Using an expression to the liking of economists, the macro regime is therefore a non-sufficient condition for development. But it seems to be a necessary condition, mainly because of the negative influences and barriers that it can impose on the conduct of procedures defined by the broader strategy. Again, the processes under way in the Brazilian economy over the past few years are a clear example of these restrictions.
Thus, the present paper deals with these relationships between the macroeconomic policy fronts themselves (exchange rate, monetary and fiscal) and an ideal development project, whose constituent elements were presented, in part, over the past presidential terms, but whose contents need to be revisited, deepened and complemented. This strategy, here called as “social-developmentalist”, has its social component contextualized and summarized in the first section. On the second one, we present an overview of the constraints (mainly external) to the Brazilian growth model and to the operation of economic policy in the current context and the general directions that should guide it.
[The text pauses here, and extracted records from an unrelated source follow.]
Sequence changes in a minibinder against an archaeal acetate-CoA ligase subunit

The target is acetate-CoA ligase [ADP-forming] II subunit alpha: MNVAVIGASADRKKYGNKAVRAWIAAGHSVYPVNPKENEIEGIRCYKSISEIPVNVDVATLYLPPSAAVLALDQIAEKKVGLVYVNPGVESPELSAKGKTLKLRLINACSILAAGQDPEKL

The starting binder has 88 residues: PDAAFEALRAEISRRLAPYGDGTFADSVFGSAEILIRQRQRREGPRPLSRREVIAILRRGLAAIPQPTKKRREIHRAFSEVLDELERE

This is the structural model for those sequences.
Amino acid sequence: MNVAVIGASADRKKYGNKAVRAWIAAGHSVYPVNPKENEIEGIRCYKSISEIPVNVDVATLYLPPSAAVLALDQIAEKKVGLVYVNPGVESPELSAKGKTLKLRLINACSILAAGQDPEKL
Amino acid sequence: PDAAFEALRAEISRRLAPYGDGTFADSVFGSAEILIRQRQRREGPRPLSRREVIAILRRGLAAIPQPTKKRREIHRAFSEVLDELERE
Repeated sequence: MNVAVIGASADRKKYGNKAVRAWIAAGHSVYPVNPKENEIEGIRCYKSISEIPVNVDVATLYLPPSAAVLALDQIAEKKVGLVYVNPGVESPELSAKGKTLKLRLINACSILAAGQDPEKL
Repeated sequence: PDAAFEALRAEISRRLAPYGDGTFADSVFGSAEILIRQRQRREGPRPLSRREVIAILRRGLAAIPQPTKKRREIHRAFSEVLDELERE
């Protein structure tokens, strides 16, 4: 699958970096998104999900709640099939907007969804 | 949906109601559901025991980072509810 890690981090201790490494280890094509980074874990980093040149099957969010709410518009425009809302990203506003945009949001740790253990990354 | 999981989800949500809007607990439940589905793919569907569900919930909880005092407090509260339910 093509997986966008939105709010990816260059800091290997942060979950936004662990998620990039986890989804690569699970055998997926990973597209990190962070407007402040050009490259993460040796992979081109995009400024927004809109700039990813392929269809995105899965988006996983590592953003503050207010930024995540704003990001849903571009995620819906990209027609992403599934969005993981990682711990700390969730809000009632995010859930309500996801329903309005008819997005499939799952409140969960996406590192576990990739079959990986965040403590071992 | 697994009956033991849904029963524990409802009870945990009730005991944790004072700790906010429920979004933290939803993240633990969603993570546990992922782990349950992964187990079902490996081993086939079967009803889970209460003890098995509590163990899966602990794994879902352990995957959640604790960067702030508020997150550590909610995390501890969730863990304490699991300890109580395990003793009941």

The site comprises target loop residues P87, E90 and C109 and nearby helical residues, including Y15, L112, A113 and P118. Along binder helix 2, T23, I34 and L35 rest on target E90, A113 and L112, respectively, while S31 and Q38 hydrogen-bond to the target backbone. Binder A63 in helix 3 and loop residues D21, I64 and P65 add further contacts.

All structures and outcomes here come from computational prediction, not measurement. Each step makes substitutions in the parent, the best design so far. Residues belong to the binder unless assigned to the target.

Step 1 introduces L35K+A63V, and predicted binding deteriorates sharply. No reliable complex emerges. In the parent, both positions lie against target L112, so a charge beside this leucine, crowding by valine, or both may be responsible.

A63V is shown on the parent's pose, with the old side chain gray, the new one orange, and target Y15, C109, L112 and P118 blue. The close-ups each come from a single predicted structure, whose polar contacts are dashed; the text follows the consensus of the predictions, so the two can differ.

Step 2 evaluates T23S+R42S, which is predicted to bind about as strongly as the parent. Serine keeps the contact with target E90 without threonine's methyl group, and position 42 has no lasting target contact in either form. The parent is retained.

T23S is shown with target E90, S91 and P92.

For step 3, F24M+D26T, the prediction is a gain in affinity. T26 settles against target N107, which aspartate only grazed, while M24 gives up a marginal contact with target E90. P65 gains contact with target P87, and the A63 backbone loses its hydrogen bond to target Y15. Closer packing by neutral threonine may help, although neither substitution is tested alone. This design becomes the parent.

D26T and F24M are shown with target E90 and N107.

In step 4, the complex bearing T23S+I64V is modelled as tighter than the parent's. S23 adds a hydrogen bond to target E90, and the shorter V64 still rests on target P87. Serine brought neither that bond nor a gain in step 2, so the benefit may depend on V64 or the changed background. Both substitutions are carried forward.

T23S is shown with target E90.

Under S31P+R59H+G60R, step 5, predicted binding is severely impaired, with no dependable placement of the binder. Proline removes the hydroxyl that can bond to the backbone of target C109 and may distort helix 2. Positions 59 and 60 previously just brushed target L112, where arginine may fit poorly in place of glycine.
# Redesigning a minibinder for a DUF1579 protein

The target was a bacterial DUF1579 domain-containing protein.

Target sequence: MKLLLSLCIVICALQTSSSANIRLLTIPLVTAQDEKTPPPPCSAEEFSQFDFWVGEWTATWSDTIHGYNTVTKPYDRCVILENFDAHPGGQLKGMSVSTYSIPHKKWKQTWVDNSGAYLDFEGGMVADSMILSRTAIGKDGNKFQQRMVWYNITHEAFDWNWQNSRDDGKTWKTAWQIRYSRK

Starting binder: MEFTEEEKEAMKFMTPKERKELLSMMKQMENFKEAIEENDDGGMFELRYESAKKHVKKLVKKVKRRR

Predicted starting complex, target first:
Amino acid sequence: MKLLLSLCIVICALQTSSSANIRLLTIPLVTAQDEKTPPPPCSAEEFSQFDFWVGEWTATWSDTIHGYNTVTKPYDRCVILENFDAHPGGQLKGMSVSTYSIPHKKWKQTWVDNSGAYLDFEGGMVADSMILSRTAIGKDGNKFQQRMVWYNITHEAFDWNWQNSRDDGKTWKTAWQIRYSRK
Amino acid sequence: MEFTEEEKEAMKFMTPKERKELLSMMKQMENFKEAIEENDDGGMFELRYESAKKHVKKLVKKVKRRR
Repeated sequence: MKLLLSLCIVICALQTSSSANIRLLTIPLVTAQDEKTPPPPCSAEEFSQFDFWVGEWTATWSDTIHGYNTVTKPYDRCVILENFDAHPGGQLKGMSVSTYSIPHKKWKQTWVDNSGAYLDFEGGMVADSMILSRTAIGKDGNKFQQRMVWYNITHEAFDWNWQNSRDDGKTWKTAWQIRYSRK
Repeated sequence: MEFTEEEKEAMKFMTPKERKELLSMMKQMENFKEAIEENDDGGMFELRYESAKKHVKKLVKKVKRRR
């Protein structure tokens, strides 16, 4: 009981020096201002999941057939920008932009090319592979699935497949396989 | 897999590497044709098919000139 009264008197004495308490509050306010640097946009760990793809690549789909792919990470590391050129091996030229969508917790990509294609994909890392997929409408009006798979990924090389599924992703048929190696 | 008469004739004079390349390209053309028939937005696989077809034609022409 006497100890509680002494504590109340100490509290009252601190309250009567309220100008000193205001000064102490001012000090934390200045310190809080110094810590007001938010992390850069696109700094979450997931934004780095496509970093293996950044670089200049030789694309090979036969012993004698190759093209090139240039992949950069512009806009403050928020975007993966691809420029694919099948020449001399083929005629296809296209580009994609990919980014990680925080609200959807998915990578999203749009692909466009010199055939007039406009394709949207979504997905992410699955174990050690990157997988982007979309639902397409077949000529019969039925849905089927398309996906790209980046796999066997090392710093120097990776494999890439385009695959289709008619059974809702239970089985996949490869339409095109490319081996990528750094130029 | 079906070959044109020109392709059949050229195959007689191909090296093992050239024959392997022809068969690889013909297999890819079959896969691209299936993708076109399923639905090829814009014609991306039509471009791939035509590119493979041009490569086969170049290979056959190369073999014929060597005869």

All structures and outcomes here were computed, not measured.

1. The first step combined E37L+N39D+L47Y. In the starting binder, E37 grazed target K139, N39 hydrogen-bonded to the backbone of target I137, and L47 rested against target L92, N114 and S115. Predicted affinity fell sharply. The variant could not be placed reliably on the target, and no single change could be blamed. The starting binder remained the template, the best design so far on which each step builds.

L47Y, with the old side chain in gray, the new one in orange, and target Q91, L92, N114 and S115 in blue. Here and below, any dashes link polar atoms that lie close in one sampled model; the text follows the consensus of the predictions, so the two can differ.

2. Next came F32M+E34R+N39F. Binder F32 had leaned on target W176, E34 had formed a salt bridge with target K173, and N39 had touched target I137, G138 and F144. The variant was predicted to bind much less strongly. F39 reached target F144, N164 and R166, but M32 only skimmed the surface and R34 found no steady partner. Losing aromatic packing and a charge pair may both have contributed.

The third section focuses on the institutional framework of each of these three policy fronts and assesses their recent conduct in Brazil, in the light of the preceding considerations. Brief conclusions finish the text.
During the period of this conference we observed the creation of the New Development Bank and the Contingent Reserve Arrangement. The creation of these institutions was an important fact, and we can perceive it when we look to the economic debate and read articles about this issue everywhere.
As I am interested in this issue, I made comments in other two articles asking for the authors to make relations between the creation of the New Development Bank and the Contingent Reserve Arrangement and the main subject of the articles. With your article could not be different because we are discussing about a new economic order that affects the participating nations.
Do you think that the creation of these institutions can help to deep the social-developmentalist strategy in Brazil?